Data entries
== Segment start ==
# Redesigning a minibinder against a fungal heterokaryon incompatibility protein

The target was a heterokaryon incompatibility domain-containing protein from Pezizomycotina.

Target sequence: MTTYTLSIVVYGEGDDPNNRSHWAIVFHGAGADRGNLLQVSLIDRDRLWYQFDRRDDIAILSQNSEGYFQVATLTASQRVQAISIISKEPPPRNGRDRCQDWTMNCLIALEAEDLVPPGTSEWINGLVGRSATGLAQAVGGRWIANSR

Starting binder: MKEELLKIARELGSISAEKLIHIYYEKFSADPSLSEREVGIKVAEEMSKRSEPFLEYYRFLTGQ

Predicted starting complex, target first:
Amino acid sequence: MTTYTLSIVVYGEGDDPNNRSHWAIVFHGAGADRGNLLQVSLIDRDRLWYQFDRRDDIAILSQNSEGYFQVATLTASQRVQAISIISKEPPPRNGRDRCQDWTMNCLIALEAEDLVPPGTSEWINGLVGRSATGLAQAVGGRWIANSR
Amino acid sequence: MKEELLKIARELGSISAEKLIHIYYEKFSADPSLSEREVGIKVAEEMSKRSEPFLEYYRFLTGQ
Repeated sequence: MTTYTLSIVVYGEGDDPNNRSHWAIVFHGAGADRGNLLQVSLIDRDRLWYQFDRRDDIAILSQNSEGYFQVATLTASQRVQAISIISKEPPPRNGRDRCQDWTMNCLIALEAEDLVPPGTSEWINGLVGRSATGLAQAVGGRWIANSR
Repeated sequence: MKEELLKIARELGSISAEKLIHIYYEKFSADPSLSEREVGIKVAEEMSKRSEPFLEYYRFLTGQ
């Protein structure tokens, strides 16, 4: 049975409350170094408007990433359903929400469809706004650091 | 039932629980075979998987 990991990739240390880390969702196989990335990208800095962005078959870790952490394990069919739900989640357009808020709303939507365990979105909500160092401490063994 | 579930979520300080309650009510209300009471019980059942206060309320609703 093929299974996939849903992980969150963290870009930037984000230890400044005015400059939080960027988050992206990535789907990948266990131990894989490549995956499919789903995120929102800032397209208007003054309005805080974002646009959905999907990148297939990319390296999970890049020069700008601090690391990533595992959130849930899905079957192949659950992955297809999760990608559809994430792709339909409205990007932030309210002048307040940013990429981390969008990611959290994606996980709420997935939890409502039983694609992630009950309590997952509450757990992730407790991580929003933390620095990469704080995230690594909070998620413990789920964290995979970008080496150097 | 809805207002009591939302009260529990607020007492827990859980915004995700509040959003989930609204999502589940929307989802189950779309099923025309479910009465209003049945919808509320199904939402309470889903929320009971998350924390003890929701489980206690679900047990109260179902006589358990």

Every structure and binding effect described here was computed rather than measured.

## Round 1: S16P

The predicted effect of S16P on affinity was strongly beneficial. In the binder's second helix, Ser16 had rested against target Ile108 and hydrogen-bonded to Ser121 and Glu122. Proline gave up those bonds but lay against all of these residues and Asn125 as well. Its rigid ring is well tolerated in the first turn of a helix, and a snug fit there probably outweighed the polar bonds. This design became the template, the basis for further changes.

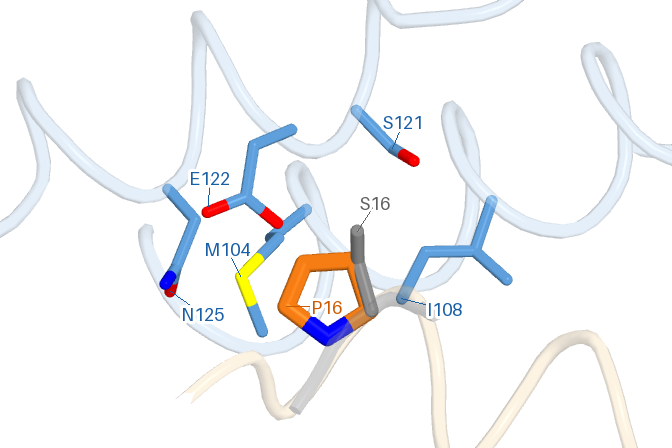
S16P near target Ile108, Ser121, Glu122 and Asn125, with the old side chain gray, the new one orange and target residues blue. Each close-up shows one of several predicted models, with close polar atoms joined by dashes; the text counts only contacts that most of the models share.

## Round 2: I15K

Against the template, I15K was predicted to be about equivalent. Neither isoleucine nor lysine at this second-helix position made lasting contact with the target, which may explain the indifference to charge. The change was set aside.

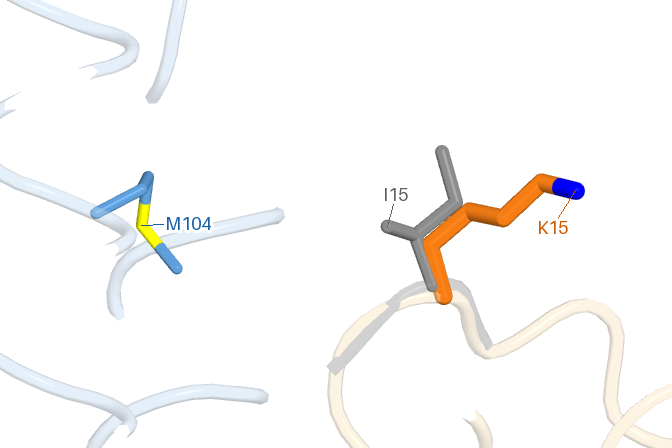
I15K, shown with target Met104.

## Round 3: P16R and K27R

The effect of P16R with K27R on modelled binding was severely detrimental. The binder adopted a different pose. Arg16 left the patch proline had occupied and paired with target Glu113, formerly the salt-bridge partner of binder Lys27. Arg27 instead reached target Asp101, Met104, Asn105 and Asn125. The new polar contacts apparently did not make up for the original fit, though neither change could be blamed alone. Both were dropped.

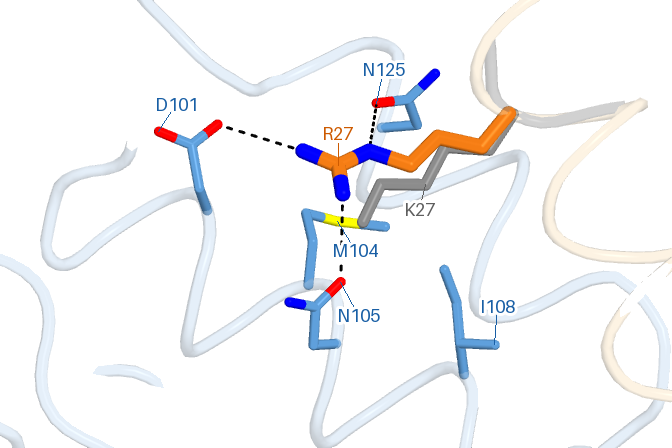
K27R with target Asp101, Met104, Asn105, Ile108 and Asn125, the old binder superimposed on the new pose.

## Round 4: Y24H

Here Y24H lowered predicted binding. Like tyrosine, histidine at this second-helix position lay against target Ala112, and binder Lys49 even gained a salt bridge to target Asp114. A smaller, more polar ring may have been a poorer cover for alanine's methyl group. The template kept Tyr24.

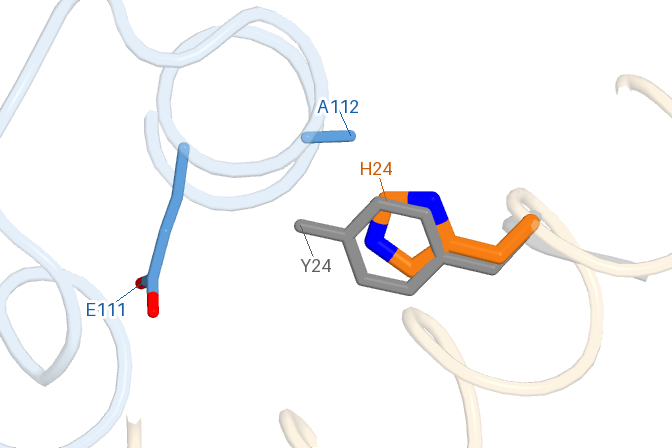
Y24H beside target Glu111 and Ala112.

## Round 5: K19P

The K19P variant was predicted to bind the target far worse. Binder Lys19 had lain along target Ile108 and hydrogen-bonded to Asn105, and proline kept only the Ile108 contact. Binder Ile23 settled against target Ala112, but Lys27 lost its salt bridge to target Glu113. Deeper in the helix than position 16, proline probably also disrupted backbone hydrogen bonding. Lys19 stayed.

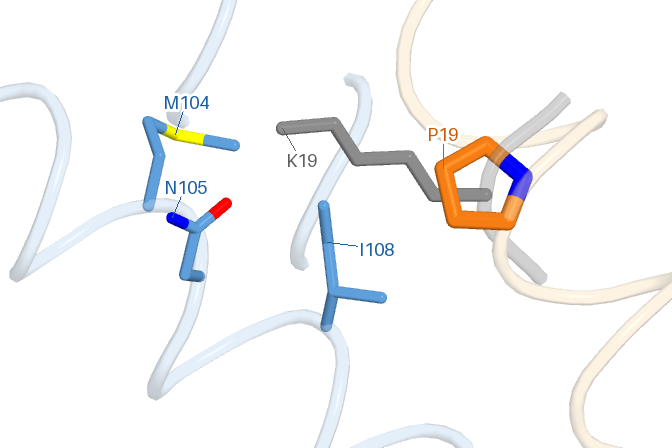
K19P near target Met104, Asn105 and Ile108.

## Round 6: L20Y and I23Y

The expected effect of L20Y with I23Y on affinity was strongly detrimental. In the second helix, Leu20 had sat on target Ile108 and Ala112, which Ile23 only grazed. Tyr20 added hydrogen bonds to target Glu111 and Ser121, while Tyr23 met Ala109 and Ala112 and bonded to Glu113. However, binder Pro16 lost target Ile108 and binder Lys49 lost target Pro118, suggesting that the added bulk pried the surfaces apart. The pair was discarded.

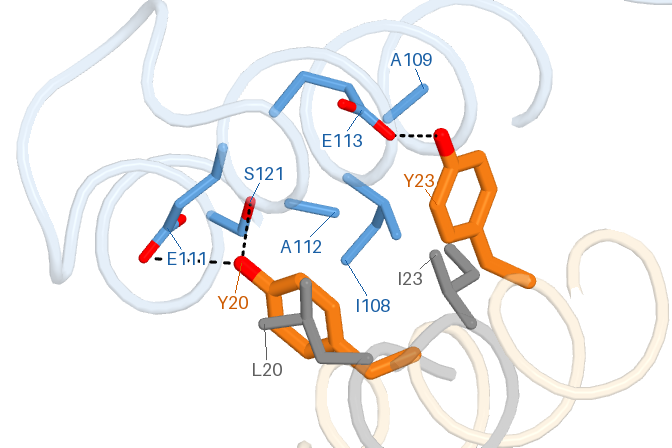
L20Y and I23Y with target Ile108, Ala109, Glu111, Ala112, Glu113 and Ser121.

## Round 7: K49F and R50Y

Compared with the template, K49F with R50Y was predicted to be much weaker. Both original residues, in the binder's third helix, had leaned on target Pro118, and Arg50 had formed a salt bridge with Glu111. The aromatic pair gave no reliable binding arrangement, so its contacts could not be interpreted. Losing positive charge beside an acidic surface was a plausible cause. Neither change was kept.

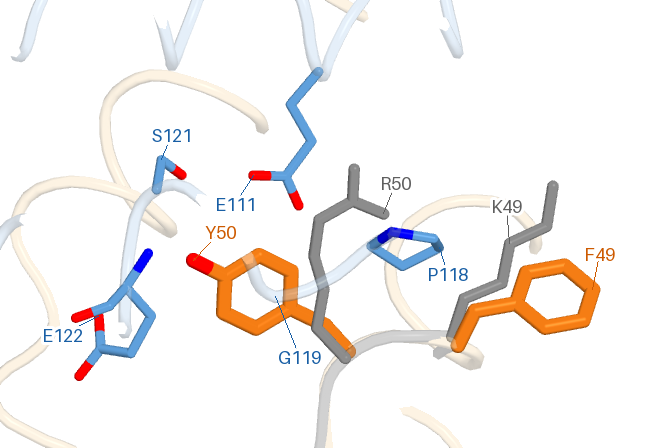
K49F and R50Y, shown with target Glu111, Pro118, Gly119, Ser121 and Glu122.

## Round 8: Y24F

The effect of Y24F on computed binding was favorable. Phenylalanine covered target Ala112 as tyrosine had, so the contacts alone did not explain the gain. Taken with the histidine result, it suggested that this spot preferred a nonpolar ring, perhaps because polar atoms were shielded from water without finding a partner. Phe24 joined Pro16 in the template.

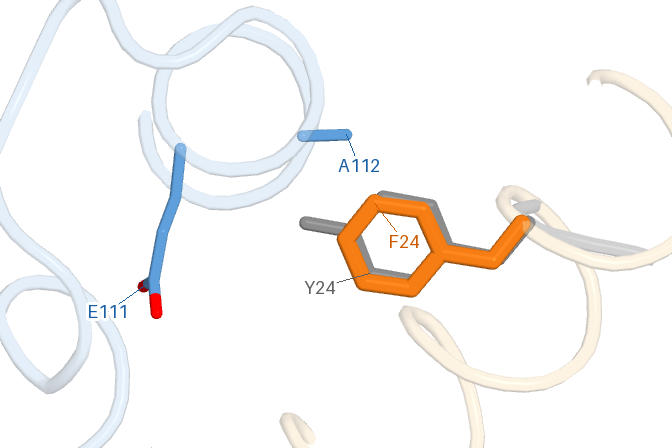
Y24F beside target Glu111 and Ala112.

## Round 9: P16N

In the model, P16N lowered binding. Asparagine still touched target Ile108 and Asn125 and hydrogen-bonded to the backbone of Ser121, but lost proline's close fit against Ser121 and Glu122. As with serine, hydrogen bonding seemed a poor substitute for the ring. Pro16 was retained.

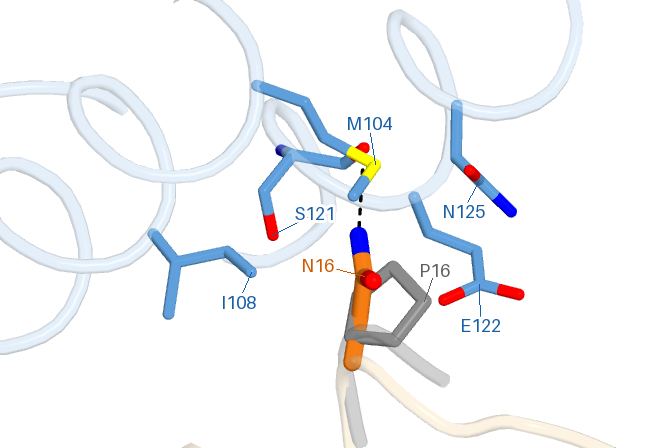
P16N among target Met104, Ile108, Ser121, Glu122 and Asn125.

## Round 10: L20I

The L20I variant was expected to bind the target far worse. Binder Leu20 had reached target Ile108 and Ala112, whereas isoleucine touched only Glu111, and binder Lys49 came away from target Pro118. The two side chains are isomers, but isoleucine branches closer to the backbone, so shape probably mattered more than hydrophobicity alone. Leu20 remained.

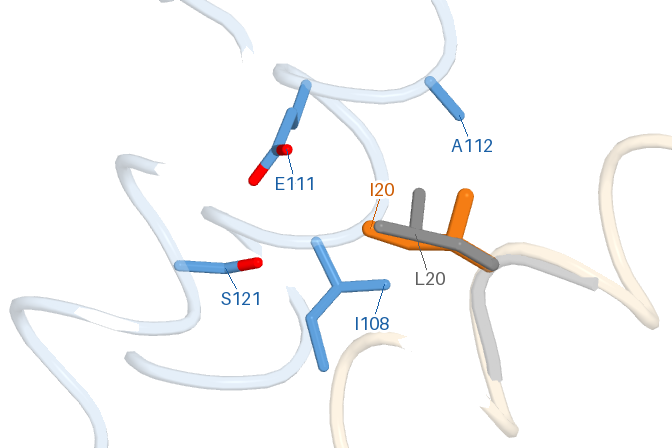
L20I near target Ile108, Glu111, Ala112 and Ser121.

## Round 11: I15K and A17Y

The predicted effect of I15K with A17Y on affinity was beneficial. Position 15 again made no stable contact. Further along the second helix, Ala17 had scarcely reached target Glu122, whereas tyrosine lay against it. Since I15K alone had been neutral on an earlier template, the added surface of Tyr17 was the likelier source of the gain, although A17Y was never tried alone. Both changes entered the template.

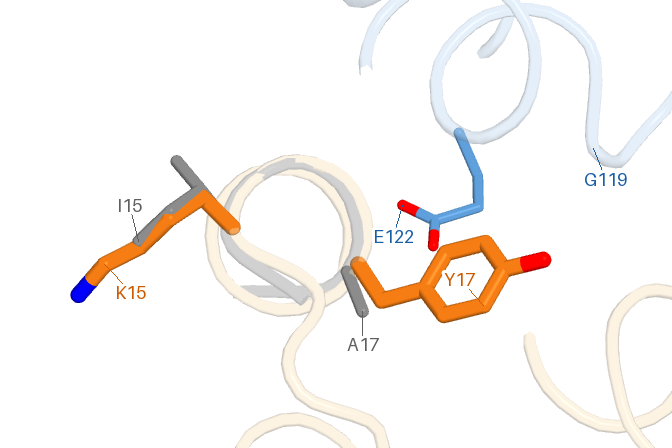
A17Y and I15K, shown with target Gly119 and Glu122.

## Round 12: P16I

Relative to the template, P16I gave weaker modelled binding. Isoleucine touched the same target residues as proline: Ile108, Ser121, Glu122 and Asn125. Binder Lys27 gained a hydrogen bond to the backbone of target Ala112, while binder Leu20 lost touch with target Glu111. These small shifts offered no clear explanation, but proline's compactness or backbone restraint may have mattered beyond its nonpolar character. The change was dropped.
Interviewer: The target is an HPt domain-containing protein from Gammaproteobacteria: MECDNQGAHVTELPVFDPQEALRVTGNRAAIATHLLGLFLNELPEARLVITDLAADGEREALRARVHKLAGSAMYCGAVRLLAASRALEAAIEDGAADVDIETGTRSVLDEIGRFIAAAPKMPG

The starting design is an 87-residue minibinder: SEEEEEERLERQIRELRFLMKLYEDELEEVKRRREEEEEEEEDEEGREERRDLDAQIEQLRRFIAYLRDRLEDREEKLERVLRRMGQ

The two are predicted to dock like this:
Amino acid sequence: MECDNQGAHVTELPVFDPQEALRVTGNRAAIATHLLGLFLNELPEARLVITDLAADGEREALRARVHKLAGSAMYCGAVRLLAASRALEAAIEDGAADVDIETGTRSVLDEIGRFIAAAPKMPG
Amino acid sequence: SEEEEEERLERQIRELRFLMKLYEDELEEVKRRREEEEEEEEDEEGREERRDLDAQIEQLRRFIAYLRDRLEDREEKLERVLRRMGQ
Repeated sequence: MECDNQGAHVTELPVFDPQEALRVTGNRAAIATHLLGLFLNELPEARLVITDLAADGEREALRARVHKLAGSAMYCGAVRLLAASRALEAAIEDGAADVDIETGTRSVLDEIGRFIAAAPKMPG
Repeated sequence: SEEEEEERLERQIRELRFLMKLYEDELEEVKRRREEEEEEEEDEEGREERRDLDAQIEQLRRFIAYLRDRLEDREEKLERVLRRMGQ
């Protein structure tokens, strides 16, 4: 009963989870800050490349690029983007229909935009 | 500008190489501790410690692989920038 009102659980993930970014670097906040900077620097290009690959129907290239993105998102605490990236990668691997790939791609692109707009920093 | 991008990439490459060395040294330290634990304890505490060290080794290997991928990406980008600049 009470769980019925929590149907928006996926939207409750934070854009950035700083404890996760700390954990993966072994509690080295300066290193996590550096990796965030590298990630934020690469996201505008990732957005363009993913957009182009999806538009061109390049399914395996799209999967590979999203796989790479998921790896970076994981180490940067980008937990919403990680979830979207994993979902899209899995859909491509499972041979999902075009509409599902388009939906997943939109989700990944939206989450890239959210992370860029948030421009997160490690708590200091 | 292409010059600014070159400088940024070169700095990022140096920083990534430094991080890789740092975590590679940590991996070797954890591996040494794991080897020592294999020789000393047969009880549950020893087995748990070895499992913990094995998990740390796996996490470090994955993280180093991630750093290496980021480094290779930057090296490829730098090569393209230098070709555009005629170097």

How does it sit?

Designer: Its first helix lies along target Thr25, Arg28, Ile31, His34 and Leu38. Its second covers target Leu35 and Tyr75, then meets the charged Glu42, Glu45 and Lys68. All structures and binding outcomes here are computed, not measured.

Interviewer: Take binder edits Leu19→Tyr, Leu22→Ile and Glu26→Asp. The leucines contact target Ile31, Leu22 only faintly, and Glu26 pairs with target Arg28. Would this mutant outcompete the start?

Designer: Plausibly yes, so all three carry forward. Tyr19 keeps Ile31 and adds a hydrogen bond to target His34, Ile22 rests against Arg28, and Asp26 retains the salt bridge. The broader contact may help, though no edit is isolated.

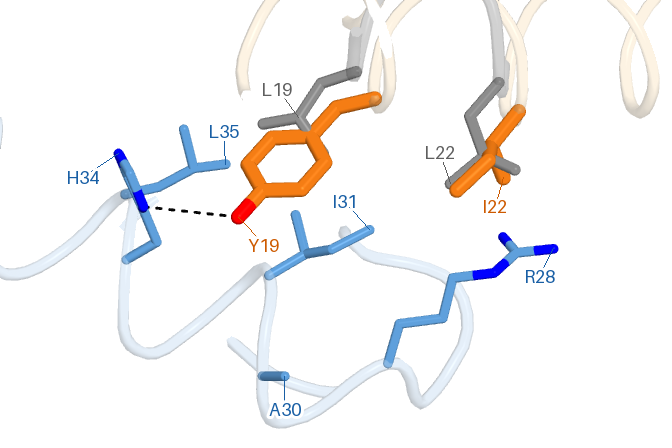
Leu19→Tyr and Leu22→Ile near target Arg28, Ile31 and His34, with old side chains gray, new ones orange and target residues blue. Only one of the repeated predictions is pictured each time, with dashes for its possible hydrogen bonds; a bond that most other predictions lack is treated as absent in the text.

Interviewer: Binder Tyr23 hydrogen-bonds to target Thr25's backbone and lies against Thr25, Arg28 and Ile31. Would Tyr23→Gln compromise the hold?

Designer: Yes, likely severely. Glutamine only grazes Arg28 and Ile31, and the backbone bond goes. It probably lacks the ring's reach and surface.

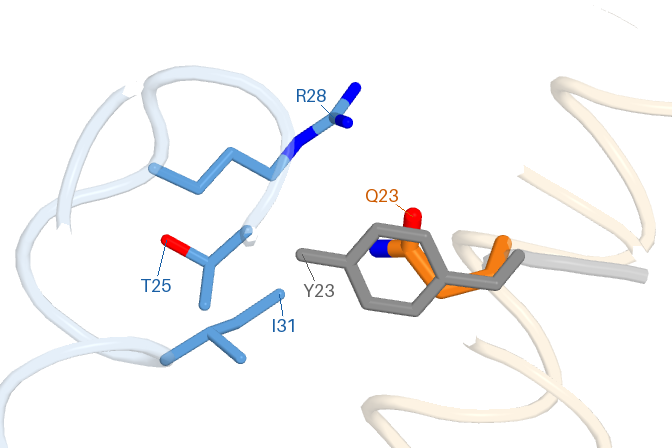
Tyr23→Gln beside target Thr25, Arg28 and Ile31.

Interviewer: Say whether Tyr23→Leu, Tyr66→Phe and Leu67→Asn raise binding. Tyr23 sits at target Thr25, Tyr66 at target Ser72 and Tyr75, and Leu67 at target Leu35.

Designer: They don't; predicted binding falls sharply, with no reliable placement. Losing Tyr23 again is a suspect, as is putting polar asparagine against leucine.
== Segment end ==
▶ _WHAT TO WORK ON_
If a line in the records above contains the word "text", copy it.

▶ _EXERCISE RESULT_
S16P near target Ile108, Ser121, Glu122 and Asn125, with the old side chain gray, the new one orange and target residues blue. Each close-up shows one of several predicted models, with close polar atoms joined by dashes; the text counts only contacts that most of the models share.
Leu19→Tyr and Leu22→Ile near target Arg28, Ile31 and His34, with old side chains gray, new ones orange and target residues blue. Only one of the repeated predictions is pictured each time, with dashes for its possible hydrogen bonds; a bond that most other predictions lack is treated as absent in the text.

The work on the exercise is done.